Data excerpts:

===============

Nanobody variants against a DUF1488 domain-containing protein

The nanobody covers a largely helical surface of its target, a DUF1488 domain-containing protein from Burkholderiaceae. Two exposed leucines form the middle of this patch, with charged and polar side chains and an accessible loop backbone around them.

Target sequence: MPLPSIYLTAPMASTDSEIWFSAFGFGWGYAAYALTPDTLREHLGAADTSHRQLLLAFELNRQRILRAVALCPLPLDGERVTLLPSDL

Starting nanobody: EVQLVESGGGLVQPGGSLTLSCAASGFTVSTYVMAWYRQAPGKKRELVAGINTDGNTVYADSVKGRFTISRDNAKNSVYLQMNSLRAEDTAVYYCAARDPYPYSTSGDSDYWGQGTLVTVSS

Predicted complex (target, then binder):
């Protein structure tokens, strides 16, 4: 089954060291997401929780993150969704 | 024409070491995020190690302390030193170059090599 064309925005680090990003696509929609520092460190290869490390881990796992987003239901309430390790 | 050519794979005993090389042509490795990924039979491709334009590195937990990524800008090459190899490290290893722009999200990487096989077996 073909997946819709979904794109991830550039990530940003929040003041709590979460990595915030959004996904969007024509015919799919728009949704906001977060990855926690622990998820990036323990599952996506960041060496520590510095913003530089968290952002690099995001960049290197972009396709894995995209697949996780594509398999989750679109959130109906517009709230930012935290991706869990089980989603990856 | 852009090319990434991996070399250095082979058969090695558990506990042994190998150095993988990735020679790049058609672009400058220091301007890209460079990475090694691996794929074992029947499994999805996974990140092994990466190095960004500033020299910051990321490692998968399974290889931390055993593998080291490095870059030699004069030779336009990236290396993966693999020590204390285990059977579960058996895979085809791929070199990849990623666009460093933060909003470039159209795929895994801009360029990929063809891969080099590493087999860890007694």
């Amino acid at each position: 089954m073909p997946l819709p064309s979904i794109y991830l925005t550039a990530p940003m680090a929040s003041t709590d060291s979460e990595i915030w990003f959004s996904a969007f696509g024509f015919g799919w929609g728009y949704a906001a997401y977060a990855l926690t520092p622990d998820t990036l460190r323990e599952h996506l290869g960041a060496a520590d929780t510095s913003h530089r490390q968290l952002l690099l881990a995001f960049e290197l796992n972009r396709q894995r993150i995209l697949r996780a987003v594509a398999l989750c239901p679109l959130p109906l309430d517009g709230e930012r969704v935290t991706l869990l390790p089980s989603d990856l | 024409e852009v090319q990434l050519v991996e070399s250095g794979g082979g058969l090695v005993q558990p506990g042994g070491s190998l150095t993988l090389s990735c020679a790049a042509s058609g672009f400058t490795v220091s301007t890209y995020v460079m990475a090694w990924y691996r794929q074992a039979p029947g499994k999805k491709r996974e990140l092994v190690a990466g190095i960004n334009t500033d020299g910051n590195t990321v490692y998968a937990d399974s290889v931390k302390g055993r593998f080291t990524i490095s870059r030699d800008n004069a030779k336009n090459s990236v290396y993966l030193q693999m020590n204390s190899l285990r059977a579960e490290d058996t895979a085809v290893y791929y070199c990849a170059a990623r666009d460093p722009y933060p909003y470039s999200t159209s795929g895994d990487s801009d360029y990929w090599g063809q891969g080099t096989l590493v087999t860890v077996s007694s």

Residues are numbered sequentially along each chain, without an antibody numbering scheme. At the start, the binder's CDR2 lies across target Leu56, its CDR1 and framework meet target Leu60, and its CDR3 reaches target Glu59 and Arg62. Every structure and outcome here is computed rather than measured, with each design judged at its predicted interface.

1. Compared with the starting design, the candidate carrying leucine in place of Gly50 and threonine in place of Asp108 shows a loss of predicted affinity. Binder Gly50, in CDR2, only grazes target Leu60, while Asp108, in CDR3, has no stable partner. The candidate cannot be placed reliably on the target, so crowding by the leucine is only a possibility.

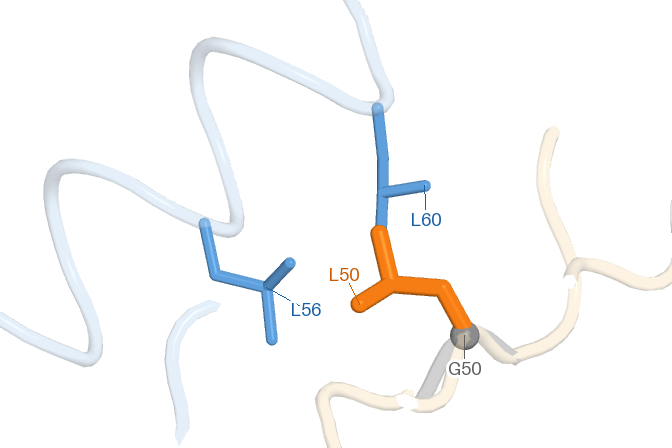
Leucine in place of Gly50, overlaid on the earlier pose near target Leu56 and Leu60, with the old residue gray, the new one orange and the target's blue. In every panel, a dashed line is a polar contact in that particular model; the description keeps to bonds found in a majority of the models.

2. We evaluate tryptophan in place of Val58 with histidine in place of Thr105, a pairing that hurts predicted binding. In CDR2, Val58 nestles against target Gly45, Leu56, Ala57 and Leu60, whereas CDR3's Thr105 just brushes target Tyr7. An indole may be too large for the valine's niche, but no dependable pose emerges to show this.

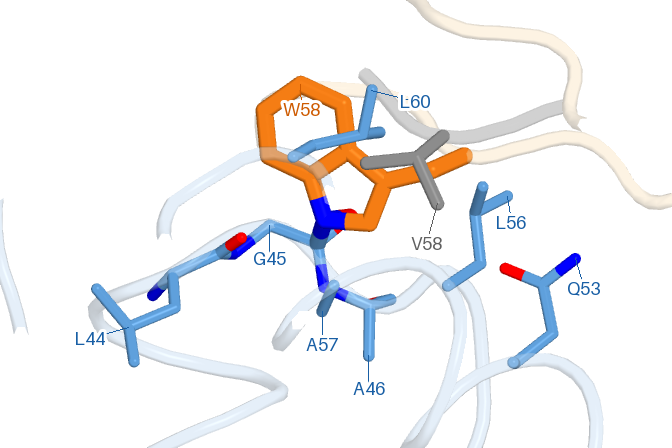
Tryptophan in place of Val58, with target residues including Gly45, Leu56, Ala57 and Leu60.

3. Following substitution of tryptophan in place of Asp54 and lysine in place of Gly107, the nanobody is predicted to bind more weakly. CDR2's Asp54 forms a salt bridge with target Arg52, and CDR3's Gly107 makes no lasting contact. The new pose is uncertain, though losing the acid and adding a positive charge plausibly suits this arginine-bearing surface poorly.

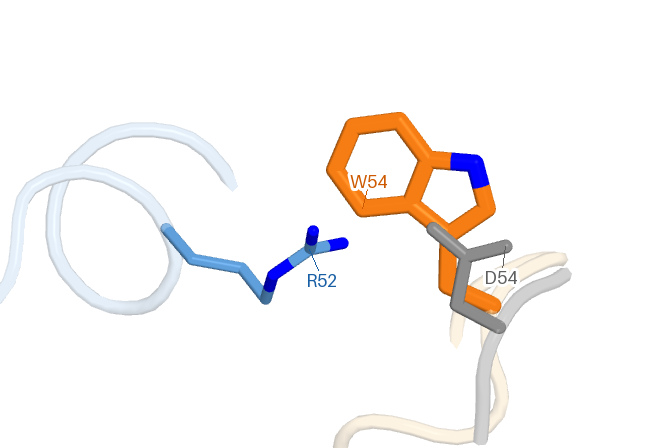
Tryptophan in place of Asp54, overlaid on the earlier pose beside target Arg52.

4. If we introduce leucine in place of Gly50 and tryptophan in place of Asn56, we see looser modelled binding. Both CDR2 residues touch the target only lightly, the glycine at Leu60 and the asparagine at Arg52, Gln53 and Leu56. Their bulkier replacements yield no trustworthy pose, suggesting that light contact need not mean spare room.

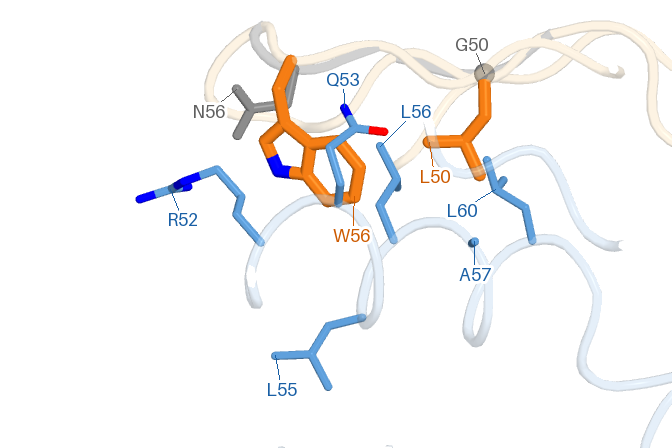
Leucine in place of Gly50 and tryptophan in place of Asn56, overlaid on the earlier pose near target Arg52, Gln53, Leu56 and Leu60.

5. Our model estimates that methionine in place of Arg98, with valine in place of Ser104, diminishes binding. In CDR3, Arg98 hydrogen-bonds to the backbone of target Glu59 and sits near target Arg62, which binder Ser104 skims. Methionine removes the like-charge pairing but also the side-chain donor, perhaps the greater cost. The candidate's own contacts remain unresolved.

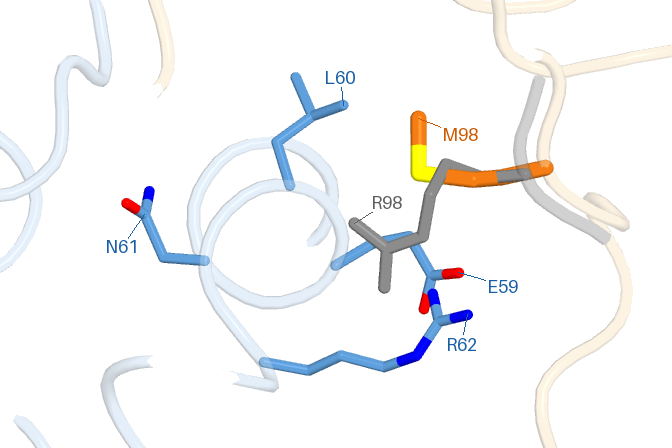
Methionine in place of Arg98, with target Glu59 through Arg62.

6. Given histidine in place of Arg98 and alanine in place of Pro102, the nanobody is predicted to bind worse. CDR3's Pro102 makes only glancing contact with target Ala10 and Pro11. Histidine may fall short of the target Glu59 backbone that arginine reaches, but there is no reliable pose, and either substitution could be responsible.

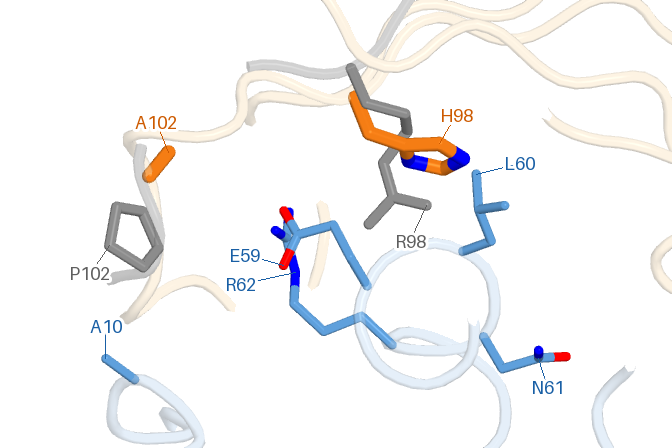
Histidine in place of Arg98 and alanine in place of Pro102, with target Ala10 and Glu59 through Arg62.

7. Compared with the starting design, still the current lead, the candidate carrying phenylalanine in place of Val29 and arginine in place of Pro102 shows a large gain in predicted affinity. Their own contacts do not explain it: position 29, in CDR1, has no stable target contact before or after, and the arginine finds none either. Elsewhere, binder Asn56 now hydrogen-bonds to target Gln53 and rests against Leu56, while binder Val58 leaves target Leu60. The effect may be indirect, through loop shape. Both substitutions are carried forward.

===============

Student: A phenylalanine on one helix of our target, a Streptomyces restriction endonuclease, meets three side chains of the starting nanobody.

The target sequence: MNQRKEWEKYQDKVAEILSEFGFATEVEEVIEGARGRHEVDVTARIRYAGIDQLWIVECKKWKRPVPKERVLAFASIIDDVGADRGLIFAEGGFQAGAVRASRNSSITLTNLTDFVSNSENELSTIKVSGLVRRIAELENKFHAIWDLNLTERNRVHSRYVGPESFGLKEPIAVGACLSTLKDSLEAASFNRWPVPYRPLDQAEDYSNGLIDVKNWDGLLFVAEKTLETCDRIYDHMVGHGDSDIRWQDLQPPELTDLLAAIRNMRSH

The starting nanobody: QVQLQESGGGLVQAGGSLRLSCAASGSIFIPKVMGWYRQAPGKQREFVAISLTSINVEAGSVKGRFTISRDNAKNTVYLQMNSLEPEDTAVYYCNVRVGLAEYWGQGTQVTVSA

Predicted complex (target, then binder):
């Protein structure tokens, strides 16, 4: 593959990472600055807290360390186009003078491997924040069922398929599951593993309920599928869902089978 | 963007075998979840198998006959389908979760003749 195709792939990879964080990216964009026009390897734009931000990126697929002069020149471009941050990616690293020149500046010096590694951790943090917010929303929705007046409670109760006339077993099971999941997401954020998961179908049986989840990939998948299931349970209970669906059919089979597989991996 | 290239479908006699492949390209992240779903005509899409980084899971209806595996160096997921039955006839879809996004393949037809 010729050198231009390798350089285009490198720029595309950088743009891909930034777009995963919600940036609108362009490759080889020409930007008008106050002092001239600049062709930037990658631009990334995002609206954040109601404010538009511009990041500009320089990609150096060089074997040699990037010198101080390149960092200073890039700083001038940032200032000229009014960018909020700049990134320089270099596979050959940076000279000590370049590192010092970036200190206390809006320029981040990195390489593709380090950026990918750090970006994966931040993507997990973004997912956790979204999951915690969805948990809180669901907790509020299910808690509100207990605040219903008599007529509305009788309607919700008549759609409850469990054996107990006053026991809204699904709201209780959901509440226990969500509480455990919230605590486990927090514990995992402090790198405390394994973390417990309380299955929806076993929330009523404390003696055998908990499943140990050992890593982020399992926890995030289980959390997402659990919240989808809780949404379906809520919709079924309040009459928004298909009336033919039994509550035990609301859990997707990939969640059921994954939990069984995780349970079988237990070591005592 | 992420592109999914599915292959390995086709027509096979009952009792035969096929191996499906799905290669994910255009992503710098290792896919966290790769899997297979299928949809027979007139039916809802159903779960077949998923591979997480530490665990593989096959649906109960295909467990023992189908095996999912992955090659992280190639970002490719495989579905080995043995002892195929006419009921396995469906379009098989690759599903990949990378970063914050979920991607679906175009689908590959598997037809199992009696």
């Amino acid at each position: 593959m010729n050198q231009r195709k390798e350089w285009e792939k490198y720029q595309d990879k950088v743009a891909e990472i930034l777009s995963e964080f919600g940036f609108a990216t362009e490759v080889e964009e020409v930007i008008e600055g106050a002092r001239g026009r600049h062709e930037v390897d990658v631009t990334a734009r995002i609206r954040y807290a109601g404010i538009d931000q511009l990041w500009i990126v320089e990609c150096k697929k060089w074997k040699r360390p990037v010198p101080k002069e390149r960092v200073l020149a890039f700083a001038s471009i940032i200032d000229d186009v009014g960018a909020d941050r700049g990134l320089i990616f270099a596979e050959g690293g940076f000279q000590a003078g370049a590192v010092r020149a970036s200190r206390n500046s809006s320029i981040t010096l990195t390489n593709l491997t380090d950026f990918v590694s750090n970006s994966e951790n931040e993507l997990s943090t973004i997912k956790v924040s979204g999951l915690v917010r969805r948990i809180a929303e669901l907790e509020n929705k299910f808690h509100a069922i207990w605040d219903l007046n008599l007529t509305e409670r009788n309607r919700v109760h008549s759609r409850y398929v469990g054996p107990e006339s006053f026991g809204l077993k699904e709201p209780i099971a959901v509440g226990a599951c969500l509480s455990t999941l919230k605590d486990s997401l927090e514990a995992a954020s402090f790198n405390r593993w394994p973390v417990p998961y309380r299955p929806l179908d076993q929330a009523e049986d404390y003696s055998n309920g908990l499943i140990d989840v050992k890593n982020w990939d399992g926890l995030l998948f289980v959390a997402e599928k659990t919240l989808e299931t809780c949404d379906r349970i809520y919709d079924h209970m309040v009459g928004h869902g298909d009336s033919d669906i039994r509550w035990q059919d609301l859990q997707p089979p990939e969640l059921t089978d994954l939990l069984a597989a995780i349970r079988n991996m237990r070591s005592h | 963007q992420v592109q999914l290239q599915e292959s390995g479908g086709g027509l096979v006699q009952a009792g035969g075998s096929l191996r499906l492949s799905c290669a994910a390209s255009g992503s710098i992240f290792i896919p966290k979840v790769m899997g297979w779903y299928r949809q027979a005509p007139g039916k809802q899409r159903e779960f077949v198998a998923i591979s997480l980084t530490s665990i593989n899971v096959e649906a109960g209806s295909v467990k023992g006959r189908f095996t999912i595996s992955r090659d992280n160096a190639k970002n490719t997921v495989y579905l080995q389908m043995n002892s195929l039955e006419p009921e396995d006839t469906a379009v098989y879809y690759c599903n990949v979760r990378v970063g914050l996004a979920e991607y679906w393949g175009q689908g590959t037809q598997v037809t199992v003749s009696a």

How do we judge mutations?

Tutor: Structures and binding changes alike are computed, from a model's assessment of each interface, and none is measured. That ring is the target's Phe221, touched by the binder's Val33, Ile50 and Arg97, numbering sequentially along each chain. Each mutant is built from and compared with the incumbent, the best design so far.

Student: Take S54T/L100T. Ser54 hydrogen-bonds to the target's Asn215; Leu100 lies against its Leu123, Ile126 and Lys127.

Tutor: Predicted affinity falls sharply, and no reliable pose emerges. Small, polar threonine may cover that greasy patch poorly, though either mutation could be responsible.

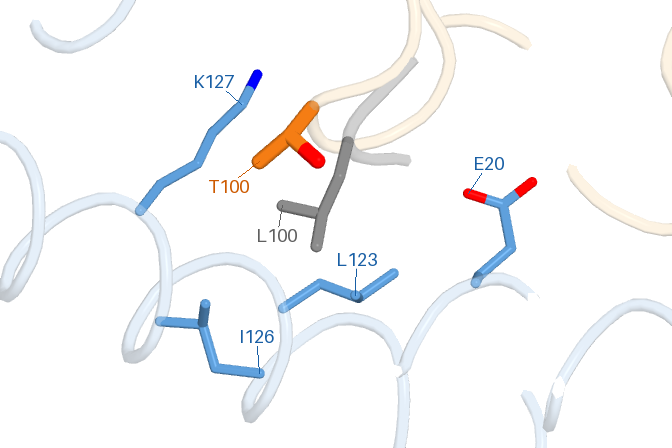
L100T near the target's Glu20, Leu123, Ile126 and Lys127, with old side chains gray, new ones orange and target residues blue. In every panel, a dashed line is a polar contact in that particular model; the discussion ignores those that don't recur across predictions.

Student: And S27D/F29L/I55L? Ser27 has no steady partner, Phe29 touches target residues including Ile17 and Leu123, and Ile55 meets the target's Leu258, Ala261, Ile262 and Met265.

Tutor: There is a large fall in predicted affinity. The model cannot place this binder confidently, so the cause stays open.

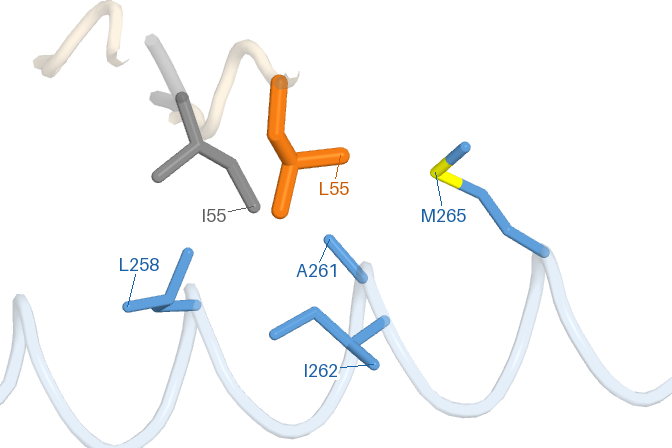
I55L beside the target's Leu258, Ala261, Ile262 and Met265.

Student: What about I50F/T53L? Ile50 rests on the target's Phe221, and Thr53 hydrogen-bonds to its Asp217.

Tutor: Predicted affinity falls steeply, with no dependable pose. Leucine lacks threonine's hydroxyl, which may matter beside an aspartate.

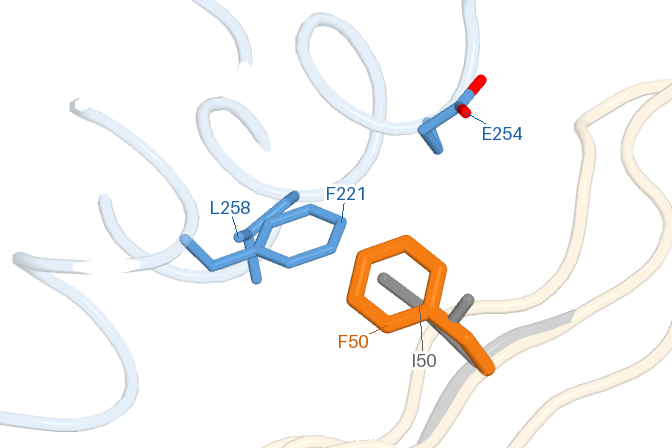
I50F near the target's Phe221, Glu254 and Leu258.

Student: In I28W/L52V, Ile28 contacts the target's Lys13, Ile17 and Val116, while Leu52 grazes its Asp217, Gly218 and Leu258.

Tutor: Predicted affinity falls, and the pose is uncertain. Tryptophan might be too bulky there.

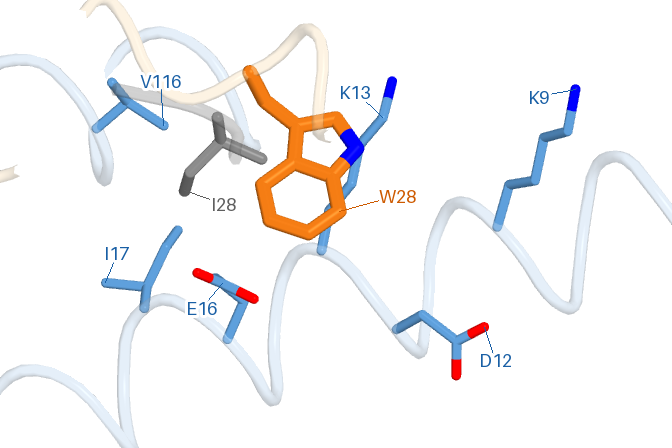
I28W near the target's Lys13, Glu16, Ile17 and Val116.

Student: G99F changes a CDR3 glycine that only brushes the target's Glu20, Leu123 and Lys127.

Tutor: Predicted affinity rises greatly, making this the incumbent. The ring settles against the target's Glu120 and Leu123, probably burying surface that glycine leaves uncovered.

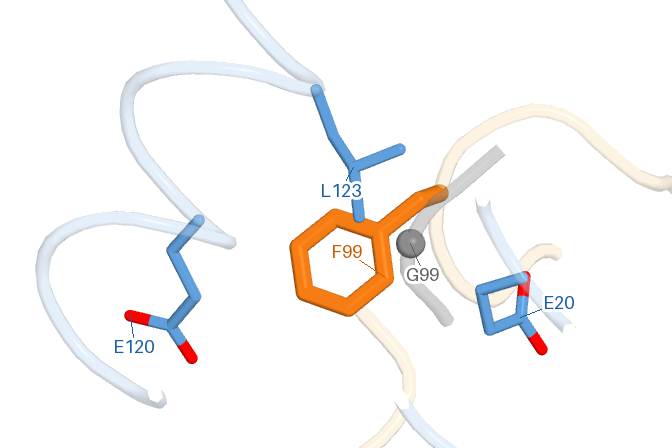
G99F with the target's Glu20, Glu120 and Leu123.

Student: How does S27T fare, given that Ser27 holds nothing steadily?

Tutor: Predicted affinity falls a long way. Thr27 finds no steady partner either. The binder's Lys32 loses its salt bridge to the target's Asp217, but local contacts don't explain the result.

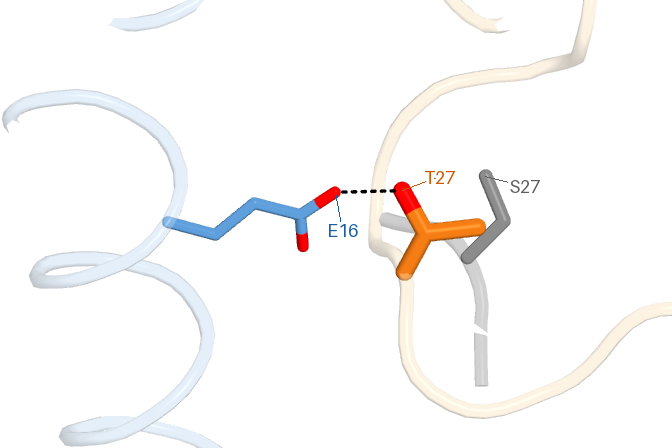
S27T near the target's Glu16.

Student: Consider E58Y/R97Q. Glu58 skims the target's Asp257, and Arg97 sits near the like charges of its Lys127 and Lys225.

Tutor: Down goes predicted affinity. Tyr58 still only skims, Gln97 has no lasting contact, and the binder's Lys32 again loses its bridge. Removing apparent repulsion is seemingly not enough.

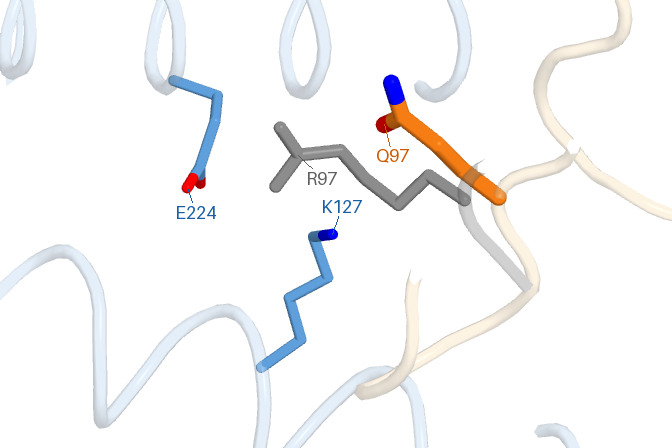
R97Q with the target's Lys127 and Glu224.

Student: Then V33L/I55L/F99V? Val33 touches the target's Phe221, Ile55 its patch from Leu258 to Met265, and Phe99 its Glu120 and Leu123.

===============

WHAT NEEDS TO BE DONE: Report the lines above that have the word "grazes" in them.

WRITTEN SOLUTION:
1. Compared with the starting design, the candidate carrying leucine in place of Gly50 and threonine in place of Asp108 shows a loss of predicted affinity. Binder Gly50, in CDR2, only grazes target Leu60, while Asp108, in CDR3, has no stable partner. The candidate cannot be placed reliably on the target, so crowding by the leucine is only a possibility.
Student: In I28W/L52V, Ile28 contacts the target's Lys13, Ile17 and Val116, while Leu52 grazes its Asp217, Gly218 and Leu258.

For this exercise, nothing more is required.